Run this script using:

bash xccov-to-sonarqube-generic.sh Build/Logs/Test/*.xcresult/ > sonarqube-generic-coverage.xml

Pass the result to SonarQube by specifying the following properties:

-Dsonar.cfamily.build-wrapper-output.bypass=true \
-Dsonar.coverageReportPaths=sonarqube-generic-coverage.xml \
-Dsonar.c.file.suffixes=- \
-Dsonar.cpp.file.suffixes=- \
-Dsonar.objc.file.suffixes=-

And that’s it! We have successfully integrated SonarQube with Codemagic to run for both Android and iOS projects. Before we wrap up, let’s discuss two minor details you may have noticed in the YAML configurations above that are related to automatic triggering and caching.
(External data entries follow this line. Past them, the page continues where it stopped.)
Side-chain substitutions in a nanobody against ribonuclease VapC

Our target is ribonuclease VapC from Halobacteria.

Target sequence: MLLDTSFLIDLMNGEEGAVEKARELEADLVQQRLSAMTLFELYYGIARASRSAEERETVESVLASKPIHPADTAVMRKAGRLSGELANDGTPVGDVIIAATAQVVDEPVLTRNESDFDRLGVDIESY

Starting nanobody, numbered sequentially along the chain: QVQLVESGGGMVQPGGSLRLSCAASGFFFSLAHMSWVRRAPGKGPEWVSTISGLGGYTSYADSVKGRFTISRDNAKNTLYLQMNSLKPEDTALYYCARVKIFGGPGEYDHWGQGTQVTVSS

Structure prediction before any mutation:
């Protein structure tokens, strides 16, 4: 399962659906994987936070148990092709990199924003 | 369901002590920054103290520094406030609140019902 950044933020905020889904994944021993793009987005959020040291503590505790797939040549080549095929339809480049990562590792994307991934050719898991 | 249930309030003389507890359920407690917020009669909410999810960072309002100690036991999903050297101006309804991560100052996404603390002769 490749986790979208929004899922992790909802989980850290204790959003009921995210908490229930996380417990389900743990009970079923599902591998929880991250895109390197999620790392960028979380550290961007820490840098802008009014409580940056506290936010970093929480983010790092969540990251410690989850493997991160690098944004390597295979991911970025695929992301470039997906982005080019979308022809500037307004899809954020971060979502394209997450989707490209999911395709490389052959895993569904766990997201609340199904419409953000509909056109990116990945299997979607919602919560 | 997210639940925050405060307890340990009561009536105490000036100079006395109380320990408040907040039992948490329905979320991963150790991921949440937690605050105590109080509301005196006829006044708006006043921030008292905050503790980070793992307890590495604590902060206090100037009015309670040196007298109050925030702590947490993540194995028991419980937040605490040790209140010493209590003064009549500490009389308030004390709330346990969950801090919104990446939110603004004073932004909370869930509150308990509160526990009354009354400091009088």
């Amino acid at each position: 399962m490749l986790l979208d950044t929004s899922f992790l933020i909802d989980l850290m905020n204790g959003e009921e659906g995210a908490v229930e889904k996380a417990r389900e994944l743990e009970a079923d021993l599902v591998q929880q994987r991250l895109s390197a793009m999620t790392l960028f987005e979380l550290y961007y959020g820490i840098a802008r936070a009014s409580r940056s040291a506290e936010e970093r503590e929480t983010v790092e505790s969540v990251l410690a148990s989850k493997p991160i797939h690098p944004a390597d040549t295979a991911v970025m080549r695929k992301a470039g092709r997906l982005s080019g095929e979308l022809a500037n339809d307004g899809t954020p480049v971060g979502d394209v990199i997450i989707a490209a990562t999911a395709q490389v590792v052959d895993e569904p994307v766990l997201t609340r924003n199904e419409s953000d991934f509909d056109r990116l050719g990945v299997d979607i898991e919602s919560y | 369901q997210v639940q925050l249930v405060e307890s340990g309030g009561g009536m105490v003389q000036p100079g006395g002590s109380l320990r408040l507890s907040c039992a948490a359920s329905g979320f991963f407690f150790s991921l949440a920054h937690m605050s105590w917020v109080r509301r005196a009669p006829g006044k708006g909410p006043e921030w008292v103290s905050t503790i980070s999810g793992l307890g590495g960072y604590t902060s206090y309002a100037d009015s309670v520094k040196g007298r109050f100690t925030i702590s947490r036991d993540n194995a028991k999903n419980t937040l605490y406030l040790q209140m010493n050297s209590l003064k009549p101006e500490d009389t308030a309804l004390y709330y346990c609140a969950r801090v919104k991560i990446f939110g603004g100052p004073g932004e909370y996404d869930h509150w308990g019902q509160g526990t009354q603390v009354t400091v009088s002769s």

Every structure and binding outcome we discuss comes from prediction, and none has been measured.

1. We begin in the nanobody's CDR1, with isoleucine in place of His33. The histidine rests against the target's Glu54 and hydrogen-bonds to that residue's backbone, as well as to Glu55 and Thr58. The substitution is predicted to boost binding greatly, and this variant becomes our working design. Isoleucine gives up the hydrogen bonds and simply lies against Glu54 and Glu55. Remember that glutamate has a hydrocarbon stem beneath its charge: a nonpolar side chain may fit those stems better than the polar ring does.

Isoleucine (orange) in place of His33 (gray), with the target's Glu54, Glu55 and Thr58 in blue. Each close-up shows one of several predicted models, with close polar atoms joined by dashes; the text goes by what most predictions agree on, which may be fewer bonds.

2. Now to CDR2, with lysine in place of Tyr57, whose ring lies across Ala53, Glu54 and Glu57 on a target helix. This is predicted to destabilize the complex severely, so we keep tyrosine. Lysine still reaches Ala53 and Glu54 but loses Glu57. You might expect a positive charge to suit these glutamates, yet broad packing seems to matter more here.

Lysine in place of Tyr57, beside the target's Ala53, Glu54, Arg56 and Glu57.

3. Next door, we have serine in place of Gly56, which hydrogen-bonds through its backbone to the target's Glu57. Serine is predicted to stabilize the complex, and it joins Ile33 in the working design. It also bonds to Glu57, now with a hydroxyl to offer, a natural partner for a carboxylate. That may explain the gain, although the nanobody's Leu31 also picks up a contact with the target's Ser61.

Automatically detecting pull requests

For SonarQube to automatically detect pull requests when using Codemagic, you need to add an event in the triggering section of your codemagic.yaml file, as shown in the following snippet:

    triggering:
      events:
        - pull_request

You may have noticed this in the YAML scripts above. But that’s not all: For triggering to work, you also need to set up a webhook between Codemagic and your repository (e.g., Bitbucket, GitHub).

Caching the .sonar folder

Caching the .sonar folder will save build time on subsequent analyses. To do this, add the following snippet to your codemagic.yaml file:

    cache:
      cache_paths:
        - ~/.sonar

Conclusion

Integrating SonarQube with Codemagic is really simple when using the codemagic.yaml file. In this post, we have covered the basic configuration needed to generate the code analysis report, but there are various other properties that you can specify using SonarQube, especially with SonarQube Developer Edition. However, even the free tier may be enough to significantly improve the code quality of your project by automating reporting with SonarQube and Codemagic.